The email, sent by Sarah Humphreys, chief operating officer of the tax and legal division, said the firm was considering additional cost-cutting measures, including reviewing its “recruitment agency costs, licence fees, bad debts and global recharges”.
The tax and legal division had decided to reduce travel and entertainment expenses “as these are the least disruptive areas for adjustments”, she added in the email to senior members of her department.
Deloitte has made more than 1,000 redundancies in the UK, where it employs about 25,000 people, since September 2023. The firm has also been pushing out workers deemed to be underperforming, including about 250 advisory staff this autumn, the Financial Times reported previously.
Richard Houston, Deloitte’s UK senior partner and chief executive, warned this year that the firm had to “carefully consider our cost base and make some difficult choices this year”.
Despite a market slowdown, Deloitte’s 749 UK equity partners were paid an average of more than £1mn for the 12 months to May 2024.
It was the only Big Four firm to exceed the threshold in its most recent financial year. It achieved the feat despite revenues for its consulting division, its largest service line, declining by 1 per cent in the 12 months to May 2024, and sales at its financial advisory practice falling by 2 per cent.
UK financial services consulting faces gloomy forecasts. Source Global, a research group, said in October that while growth in the market for financial services consulting would almost double to about 5 per cent worldwide in 2024, the market in the UK would shrink by 2 per cent.
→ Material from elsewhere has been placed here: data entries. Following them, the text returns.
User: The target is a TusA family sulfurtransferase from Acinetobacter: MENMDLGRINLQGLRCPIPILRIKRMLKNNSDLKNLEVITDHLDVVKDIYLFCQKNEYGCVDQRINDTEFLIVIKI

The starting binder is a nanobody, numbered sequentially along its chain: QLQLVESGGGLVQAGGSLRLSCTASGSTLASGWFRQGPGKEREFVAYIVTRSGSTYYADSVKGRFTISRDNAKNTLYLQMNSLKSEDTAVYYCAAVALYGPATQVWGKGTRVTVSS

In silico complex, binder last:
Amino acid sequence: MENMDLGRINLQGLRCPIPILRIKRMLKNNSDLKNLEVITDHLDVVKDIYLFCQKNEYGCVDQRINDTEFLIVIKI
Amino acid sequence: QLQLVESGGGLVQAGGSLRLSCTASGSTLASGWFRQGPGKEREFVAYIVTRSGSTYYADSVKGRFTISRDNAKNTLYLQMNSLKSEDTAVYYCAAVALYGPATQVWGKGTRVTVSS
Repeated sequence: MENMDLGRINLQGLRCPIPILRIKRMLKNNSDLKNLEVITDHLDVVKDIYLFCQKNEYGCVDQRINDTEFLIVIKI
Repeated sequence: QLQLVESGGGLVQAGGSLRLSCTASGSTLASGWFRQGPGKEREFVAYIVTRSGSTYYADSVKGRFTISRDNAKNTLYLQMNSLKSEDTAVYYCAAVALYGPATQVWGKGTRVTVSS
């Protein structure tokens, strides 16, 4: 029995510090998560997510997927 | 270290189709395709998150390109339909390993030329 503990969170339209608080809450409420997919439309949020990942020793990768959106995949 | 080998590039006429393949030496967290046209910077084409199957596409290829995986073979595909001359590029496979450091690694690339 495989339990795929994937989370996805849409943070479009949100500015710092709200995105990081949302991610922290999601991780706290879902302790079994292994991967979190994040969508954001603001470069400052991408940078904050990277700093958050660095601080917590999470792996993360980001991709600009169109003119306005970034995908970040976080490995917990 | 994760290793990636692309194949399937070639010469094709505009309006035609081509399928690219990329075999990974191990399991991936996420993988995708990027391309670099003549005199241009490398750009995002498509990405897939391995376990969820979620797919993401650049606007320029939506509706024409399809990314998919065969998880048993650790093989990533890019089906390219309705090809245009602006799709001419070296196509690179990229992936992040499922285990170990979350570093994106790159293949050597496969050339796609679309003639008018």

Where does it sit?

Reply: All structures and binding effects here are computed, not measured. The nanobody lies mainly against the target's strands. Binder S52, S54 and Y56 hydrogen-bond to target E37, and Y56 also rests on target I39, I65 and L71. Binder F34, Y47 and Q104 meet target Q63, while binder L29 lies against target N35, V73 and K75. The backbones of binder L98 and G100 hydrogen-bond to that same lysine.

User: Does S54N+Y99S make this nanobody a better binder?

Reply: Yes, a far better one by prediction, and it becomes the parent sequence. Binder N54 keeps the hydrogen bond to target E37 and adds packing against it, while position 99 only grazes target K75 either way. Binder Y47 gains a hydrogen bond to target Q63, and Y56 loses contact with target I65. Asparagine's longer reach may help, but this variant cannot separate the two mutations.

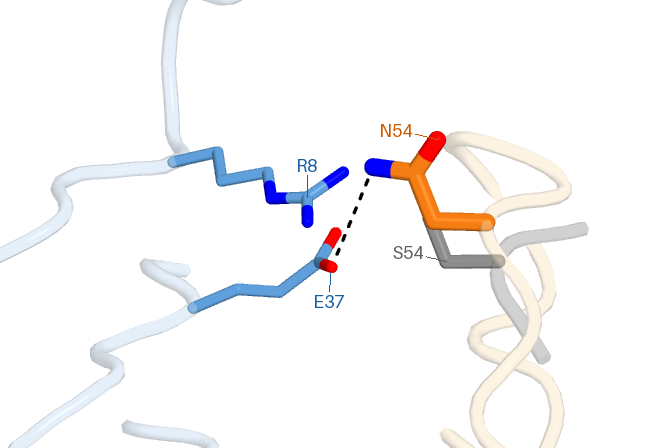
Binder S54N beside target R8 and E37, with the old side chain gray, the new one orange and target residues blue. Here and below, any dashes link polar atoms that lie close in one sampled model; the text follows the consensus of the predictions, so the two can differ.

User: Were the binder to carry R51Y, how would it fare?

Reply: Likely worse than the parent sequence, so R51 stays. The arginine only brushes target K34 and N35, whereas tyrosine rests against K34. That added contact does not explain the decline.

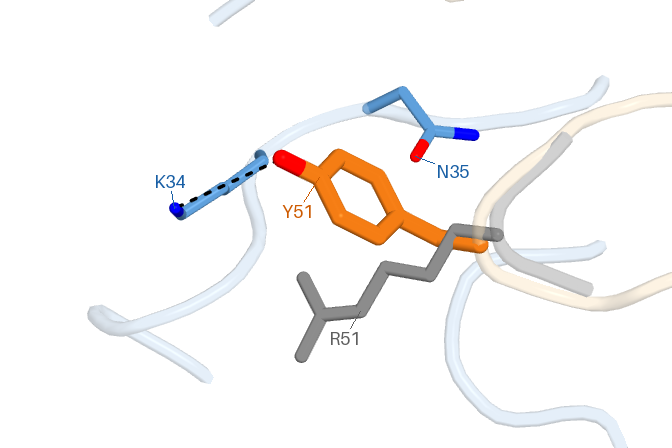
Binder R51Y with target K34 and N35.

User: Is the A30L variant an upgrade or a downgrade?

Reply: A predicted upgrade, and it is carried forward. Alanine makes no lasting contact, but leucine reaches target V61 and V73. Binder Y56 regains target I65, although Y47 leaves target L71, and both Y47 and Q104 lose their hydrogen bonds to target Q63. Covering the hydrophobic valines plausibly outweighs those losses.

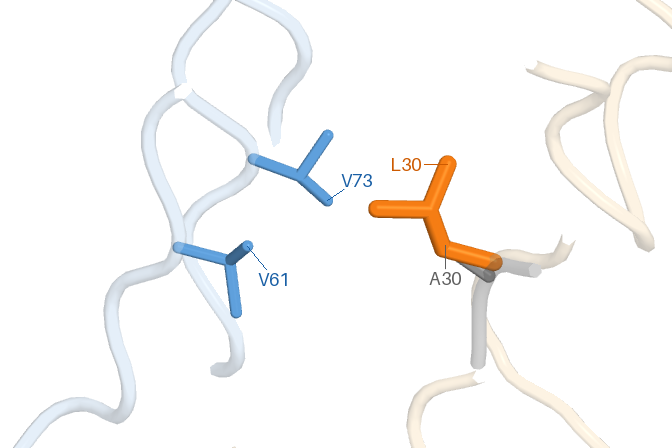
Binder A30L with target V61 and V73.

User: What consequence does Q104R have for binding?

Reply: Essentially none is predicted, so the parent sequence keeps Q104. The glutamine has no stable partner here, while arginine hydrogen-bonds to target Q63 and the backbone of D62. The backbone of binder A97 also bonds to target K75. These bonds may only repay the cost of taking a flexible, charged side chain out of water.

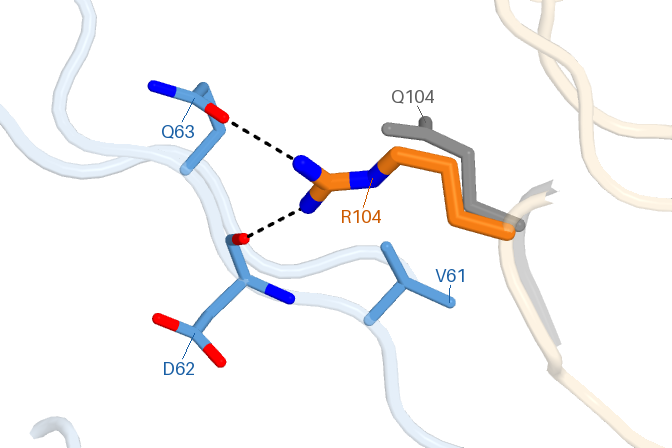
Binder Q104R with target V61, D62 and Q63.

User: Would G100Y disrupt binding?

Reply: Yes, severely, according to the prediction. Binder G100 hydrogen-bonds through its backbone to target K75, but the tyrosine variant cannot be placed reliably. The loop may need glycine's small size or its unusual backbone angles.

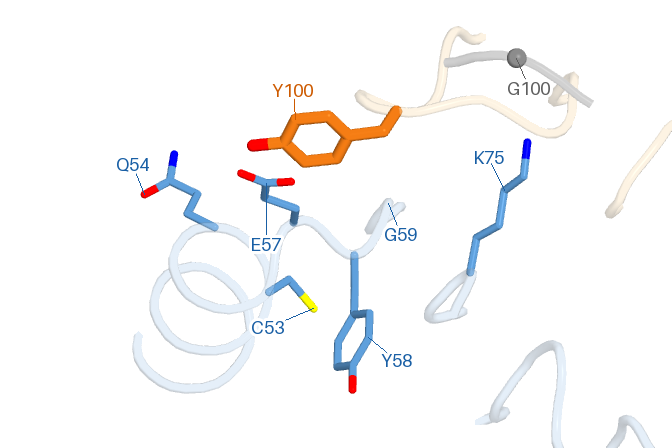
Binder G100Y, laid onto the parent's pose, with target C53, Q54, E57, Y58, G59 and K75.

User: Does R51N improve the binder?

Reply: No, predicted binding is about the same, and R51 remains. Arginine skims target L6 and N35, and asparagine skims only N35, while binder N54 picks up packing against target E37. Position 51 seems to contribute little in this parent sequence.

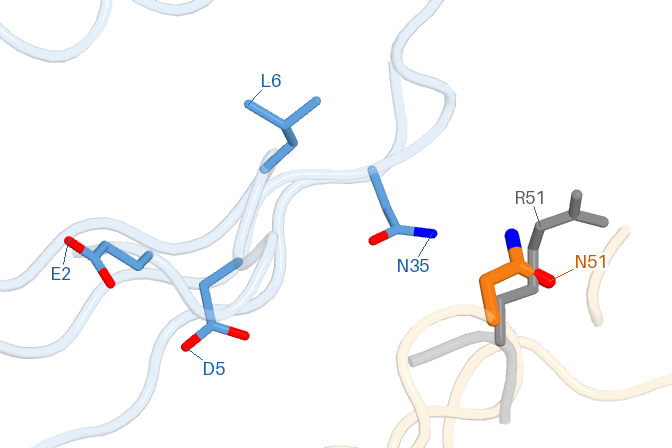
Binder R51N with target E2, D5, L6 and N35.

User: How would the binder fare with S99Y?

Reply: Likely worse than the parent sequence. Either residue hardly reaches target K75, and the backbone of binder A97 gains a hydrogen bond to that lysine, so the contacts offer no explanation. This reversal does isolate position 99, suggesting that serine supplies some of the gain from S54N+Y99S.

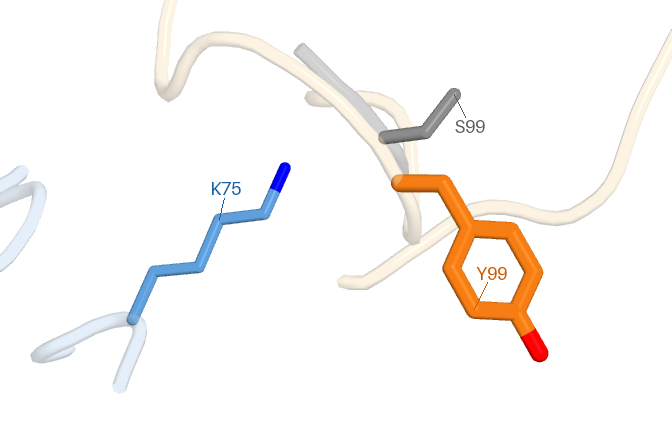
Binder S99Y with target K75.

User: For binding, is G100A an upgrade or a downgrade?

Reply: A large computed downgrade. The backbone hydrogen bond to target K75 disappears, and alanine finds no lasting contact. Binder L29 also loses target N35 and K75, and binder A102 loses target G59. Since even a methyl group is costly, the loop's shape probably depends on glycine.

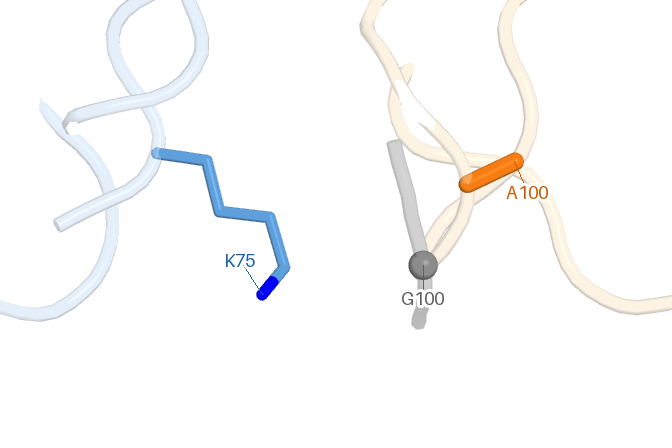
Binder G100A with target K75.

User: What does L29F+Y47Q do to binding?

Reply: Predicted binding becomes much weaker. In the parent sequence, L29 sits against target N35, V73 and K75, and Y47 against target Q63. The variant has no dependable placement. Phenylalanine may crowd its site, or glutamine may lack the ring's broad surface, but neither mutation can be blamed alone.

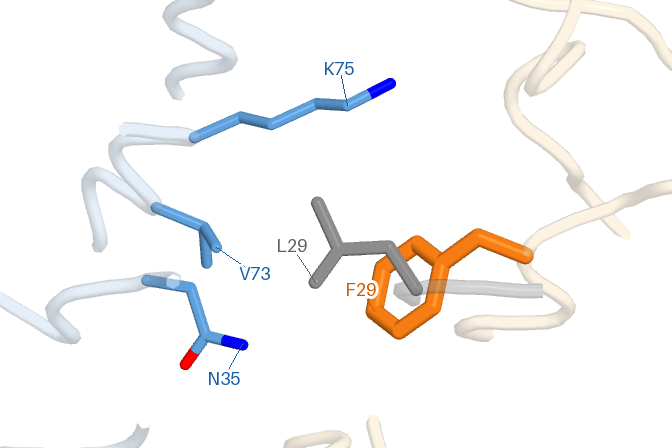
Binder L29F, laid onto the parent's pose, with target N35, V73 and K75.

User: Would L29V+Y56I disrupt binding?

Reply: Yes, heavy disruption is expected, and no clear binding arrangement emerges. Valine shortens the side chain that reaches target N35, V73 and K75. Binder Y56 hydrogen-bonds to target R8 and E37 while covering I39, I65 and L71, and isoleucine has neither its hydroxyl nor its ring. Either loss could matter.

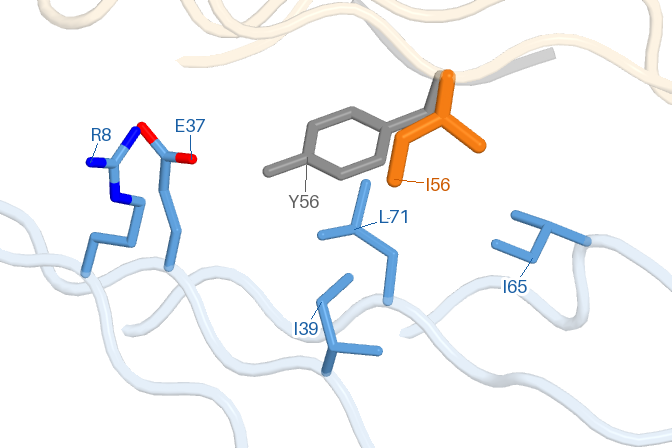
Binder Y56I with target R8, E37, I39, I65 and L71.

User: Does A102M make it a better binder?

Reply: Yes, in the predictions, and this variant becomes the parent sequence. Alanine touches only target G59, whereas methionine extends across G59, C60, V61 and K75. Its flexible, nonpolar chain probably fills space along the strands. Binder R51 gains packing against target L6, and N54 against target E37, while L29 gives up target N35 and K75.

Deloitte reorganised its UK operations this year to fall in line with a global overhaul that aimed to cut costs and reduce the organisation’s complexity. Its main business units were reduced to four — audit and assurance; strategy, risk and transactions; technology and transformation; and tax and legal — from the five the firm had previously.
Deloitte said: “Like many organisations, we are looking carefully at our costs to ensure we’re able to meet clients’ needs while continuing to make investments in our firm and our people.”